Picking up his fork he hunched over the plate and
hid his face.
“You don’t have to be embarrassed—”
“I run at night,” he whispered as he looked up. “Somewhere between one and three in the morning. I go running because normal people would be sleeping at that time—you’re sleeping at that time. But it’s the only time I don’t have to stay in my safe zone. I don’t watch television, or read the news, or travel more than twenty miles from where I’m living at the time. I avoid eye contact with those around me. Why? Because knowing that I might one day see her scares me. And now that I know who and where she is, the pain isn’t so bad anymore, but I can’t control the memories.”
He lifted his index finger to the poster hanging right beside my head. It was a Native American woman who stood on the mountains with a staff in her hands, looking over the forest. Pete was half Cree and Crow Indian so the imagery fit in perfectly with the theme of the diner.
“Your life as a native American?”
He nodded. “She was too. But from another tribe that was at war with mine.
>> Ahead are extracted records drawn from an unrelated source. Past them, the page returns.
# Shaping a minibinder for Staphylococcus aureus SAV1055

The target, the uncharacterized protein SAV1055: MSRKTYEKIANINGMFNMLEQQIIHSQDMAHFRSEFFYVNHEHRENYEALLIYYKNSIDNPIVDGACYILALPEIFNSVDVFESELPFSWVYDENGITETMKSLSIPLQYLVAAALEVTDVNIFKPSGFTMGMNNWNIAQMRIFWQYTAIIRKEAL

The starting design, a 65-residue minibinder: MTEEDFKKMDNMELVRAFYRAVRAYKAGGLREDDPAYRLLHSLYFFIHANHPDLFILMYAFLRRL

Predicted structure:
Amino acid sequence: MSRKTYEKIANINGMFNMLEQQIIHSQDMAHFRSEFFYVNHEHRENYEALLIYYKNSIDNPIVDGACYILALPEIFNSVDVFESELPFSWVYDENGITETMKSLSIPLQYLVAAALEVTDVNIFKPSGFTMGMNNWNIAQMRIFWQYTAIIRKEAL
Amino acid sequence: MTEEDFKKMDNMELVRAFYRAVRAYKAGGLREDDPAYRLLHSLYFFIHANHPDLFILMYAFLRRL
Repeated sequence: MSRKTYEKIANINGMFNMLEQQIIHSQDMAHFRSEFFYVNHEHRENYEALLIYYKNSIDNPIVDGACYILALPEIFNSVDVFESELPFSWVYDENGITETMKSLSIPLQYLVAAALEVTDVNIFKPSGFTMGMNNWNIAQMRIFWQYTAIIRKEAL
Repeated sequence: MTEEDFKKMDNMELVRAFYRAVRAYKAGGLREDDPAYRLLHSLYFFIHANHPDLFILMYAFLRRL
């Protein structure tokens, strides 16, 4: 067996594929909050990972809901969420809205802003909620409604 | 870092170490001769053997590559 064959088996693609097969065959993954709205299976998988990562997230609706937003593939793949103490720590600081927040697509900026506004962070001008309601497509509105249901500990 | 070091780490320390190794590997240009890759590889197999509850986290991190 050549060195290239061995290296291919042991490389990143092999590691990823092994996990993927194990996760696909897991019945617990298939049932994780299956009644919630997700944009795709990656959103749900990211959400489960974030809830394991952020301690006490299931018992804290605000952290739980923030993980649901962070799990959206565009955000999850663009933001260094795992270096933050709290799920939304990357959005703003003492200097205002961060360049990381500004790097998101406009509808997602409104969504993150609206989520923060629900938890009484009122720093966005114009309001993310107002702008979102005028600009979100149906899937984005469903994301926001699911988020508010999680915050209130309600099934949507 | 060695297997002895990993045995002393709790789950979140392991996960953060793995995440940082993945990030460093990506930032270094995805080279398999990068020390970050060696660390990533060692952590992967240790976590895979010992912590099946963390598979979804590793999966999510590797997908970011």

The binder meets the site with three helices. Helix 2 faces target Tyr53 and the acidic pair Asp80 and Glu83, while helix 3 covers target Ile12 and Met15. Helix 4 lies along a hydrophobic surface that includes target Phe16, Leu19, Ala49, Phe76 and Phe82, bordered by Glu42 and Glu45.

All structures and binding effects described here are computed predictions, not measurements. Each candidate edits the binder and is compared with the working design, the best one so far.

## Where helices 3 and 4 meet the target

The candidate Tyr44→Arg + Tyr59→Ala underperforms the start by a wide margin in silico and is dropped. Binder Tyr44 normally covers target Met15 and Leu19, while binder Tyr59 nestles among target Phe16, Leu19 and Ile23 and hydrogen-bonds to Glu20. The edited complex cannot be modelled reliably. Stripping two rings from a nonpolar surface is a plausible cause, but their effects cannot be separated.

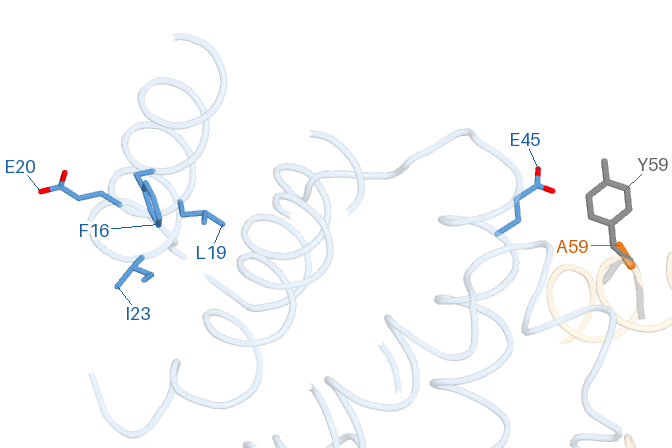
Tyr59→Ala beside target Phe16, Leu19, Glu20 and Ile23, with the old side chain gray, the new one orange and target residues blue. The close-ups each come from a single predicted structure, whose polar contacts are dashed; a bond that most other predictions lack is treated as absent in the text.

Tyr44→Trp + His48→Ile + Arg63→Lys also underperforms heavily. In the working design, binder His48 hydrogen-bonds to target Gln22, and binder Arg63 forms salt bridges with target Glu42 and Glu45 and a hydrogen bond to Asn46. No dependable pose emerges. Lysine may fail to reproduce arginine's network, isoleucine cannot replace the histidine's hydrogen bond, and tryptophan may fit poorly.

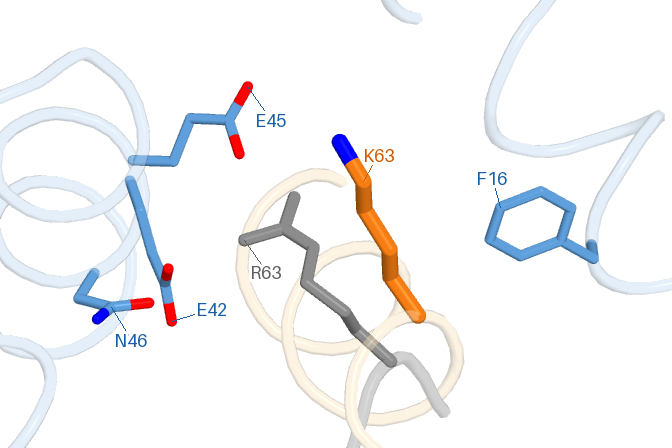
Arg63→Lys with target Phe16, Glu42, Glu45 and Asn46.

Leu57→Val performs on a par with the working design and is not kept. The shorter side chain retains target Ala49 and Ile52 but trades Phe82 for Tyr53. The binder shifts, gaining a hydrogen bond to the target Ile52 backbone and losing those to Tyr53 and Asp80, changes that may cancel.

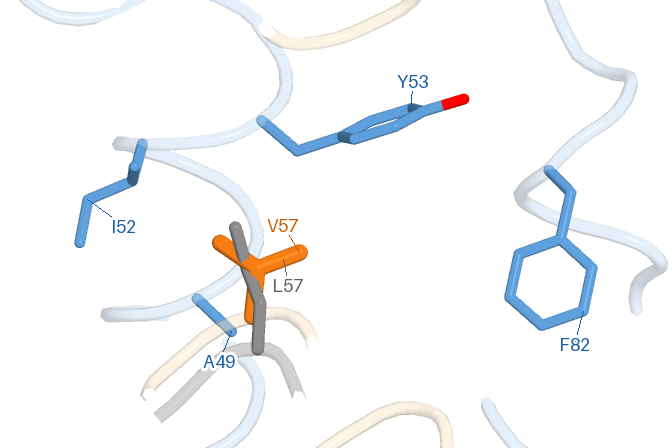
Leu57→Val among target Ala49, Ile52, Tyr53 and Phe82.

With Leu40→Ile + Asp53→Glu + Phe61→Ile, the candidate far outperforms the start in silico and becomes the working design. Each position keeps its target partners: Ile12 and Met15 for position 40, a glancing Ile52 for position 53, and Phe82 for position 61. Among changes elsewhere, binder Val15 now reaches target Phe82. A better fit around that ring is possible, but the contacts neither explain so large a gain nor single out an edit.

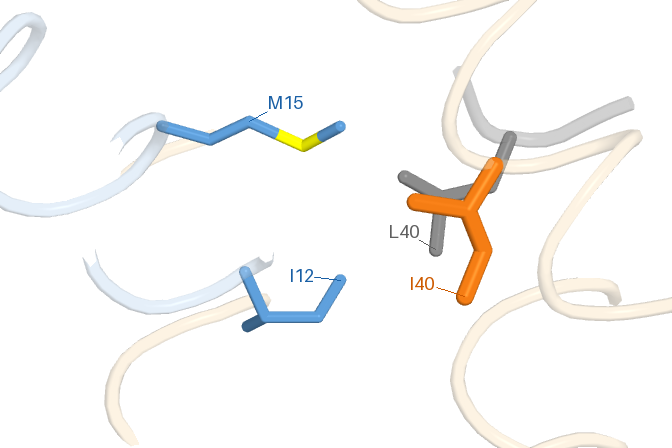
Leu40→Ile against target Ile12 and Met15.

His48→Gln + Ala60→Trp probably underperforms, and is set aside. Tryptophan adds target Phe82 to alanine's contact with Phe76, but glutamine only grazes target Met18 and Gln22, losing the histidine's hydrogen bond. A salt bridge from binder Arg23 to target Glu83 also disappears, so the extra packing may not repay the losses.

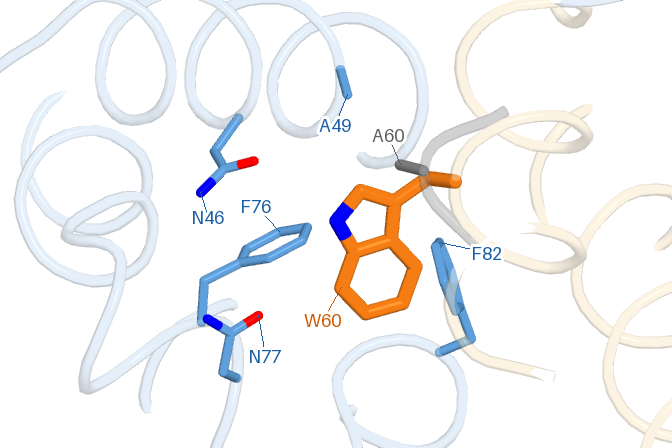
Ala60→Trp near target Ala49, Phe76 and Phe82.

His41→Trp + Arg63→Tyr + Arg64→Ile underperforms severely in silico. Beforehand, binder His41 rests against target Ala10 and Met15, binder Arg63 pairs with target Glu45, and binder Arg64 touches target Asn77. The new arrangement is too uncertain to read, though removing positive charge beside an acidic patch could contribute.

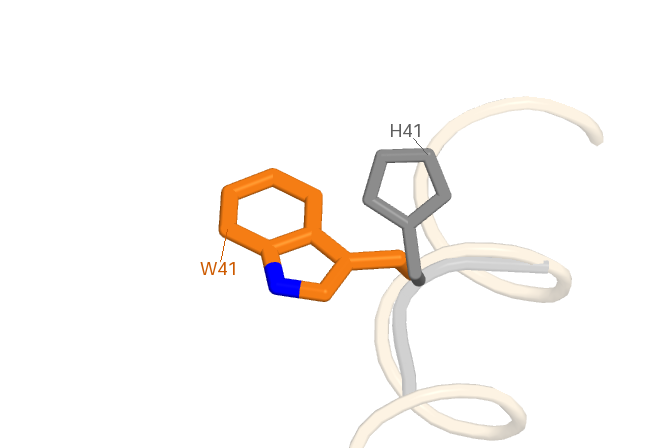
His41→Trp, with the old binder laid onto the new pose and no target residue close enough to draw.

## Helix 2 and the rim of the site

I was brought as a captive, wounded. In that life, her father’s axe gave me this.” He tapped his face. “In every life, through some circumstance I get this scar. In that life, just as I woke, and all the memories came back she was already the one tending to me. She said she remembered the moment she saw me. We spoke for an hour. We reunited for an hour before my tribe attacked and she and I both died. One hour, can you believe that?”
He snickered bitterly as he lifted a piece of bacon to his lips.
“Malachi…”
“You don’t have to look for the words. No one ever has the words. I don’t want your pity. Honestly, I don’t know what I want…I feel like…never mind.”
“No, tell me.” I reached for my fork too.
He forced himself to smile. “Are you my therapist now?”
“I’m your friend.”
His eyebrow raised. “Friend?”
“Yes.” I nodded. “You annoy me sometimes…a lot of the time actually. You’re stubborn, and you always know what to say to get right under my skin. But…you…you are both friend and family. I know my grandpa cares about you a lot too. Sometimes I would get a little jealous when you would make a bestsellers list. Grandpa always mutters under his breath ‘that’s my boy.’ It made me work harder. I’m a tad bit competitive.”